Workflow overview
HydroBOT may be used stepwise, that is calling the Controller, Aggregator, and Comparer in separate scripts or notebooks. This may in fact be the best solution for large jobs, especially where Aggregator and Comparer steps might need to be re-run without re-running the response modules. It can also be called in one go, feeding all necessary parameters in at once. In this case, we can think of the Controller as simply having larger scope, passing arguments all the way through instead of just to the modules. This can be done in-memory, or saving outputs at each step. In either case, it can be controlled interactively in notebooks, or with parameters which might be passed from a params.yml
file, parameters in a notebook, or arguments passed to Rscript
at the command line.
The workflows section here provides three examples. Similar but not identical examples are available in the template repository, which contains helper scripts for setup on several specific systems as well as skeleton scripts for various workflows. If needed (e.g. Azure at MDBA, HPC systems), contact authors.
HydroBOT auto-documents itself, saving the settings from runs to [prep_run_save_ewrs()] and [read_and_agg()] into *.yml
files. These files also attempt to find the metadata for the scenarios if it exists.
These yaml files are fully-specified parameters files for running HydroBOT, along with some additional run information such as the time of the run, and software versions of the EWR tool and HydroBOT. As such, runs can be replicated by re-running HydroBOT with run_hydrobot_params(yamlpath = 'path/to/generated/metadata.yml')
.
In practice, with large jobs, the typical approach is often to run the response modules (EWR tool) and a default Aggregator as a large parallel job over scenarios, whether that parallelisation happens locally, on an HPC, Azure, or databricks.

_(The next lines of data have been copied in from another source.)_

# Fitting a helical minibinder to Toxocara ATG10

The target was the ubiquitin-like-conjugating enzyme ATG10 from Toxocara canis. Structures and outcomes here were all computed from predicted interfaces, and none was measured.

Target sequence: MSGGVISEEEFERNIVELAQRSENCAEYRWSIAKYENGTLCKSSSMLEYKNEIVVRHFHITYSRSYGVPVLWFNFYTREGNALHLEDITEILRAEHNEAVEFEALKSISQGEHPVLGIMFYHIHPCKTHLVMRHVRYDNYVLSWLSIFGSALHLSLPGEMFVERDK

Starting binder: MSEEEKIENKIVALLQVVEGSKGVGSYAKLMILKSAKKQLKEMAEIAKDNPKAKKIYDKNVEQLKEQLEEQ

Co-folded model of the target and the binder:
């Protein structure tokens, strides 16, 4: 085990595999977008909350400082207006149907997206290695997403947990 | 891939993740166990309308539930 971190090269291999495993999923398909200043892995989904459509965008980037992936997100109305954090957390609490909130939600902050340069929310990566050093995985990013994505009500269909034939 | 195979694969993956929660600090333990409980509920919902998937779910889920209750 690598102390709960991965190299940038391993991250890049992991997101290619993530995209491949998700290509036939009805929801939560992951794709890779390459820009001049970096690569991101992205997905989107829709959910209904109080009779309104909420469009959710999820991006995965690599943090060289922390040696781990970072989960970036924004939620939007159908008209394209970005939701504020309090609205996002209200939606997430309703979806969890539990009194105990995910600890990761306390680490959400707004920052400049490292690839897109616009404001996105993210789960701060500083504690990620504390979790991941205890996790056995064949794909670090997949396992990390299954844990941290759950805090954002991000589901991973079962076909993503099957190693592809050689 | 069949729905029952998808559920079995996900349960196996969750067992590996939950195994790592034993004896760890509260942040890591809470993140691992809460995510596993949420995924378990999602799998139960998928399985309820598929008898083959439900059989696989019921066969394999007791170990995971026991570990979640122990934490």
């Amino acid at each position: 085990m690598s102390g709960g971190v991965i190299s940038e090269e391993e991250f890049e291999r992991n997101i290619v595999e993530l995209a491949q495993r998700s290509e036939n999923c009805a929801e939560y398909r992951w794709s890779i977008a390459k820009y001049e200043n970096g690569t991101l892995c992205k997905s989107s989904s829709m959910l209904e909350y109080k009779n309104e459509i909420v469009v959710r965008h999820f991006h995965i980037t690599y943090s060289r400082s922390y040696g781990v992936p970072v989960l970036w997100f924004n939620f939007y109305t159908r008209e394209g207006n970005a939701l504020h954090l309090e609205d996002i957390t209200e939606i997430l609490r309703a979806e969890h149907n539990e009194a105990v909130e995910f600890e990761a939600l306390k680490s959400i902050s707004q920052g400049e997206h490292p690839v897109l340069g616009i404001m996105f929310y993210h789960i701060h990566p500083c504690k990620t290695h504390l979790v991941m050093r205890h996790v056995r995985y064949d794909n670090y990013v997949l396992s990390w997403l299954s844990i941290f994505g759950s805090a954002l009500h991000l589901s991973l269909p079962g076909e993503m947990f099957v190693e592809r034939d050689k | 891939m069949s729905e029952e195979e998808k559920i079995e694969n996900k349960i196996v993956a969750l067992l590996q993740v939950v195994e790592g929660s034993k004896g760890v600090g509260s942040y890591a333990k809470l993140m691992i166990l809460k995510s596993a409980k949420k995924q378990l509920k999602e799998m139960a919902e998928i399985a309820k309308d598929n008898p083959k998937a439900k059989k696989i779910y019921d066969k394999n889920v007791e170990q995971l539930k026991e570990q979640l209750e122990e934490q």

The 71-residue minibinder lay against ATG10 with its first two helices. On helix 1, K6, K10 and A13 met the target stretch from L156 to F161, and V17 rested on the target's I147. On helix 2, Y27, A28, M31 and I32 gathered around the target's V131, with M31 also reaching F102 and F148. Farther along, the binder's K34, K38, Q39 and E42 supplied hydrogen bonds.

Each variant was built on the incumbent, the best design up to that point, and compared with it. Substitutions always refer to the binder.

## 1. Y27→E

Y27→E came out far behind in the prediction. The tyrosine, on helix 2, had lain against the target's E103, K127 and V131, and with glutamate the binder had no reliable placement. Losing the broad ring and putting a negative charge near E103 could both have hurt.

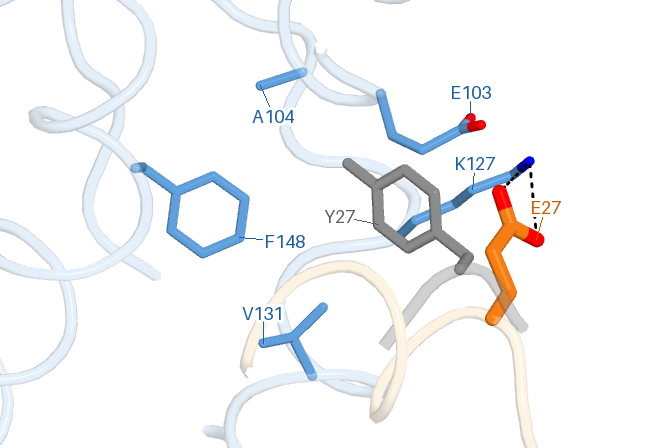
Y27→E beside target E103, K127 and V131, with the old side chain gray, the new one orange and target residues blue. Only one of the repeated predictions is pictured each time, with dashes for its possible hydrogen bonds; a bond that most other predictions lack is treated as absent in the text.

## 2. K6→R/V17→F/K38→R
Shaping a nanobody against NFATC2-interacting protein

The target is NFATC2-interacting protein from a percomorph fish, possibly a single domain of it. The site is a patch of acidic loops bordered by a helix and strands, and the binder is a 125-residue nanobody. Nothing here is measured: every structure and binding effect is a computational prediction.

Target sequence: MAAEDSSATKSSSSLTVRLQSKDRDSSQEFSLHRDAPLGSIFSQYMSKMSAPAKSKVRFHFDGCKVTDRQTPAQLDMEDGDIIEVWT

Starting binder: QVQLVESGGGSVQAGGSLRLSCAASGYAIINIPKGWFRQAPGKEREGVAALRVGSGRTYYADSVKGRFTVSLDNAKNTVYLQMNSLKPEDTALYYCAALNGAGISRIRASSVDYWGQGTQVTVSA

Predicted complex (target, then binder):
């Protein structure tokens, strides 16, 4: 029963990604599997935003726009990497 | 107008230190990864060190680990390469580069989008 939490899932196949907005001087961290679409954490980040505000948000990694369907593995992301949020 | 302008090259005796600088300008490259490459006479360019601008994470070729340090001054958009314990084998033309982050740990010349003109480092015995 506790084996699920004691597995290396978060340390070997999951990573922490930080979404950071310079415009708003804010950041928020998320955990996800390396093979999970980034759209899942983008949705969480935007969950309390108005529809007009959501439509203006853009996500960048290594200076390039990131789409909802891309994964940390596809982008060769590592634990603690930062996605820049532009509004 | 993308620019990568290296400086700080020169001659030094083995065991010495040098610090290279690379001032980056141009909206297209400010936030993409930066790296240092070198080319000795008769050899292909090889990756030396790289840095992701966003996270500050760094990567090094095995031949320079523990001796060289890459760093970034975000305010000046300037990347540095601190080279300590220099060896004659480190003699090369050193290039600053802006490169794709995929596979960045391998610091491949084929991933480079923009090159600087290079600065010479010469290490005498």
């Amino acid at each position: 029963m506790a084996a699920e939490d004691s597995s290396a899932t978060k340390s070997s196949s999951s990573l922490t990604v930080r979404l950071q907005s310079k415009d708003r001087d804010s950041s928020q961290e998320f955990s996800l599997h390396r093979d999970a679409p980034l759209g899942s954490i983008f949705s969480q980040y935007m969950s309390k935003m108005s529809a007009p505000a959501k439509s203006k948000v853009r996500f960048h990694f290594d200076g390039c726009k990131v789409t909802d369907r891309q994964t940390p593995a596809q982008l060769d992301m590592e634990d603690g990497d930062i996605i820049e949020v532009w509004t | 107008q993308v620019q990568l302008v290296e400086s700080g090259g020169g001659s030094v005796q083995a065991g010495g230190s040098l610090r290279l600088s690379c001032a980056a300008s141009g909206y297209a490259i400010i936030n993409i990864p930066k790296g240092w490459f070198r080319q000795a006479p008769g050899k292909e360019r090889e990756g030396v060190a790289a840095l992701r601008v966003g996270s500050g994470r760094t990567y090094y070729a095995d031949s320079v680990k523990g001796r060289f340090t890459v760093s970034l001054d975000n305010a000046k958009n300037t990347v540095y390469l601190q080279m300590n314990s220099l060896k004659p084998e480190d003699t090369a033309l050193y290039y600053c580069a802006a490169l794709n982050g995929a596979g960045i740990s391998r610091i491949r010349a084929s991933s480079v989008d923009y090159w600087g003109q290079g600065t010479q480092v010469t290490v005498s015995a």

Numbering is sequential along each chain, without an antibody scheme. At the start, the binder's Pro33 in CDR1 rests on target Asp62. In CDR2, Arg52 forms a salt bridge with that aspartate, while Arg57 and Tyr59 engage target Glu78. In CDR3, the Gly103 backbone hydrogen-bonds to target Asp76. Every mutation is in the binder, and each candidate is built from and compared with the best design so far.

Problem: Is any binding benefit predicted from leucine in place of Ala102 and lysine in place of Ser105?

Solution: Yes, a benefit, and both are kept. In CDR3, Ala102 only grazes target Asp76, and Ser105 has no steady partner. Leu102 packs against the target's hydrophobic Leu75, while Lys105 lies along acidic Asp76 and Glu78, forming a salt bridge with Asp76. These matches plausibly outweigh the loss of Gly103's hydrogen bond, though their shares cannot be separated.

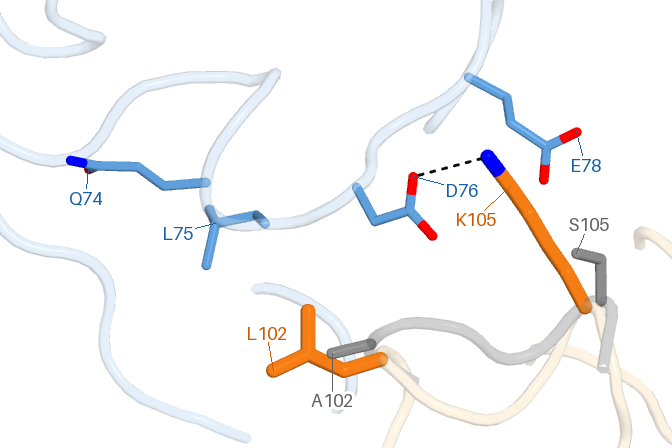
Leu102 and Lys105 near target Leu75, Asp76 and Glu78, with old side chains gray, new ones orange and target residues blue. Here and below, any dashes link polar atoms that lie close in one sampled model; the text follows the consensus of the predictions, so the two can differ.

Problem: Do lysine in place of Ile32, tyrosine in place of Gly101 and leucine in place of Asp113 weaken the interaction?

By saving out the results of each step, additional aggregations can be re-run in parallel with dedicated scripts without having to re-run the EWR tool, as adjustments need to be made to address the question of interest. The comparer is almost always run interactively in a notebook or notebooks for three reasons; first, comparisons across scenarios cannot be parallelised, second, comparisons tend to be fast relative to the processing steps in the controller and aggregator, and third, the comparison step is often quite interactive and iterative as relevant outputs are developed and adjusted to target the questions of interest. If a final, large, set of outputs is needed, such notebooks would still be used to settle on those outputs, and then re-run if needed, e.g. with updated input data.
If you want to supply your own spatial data, causal networks, or aggregation functions, see examples in the aggregator section for detail, and they would typically be done through read_and_agg in the full workflow.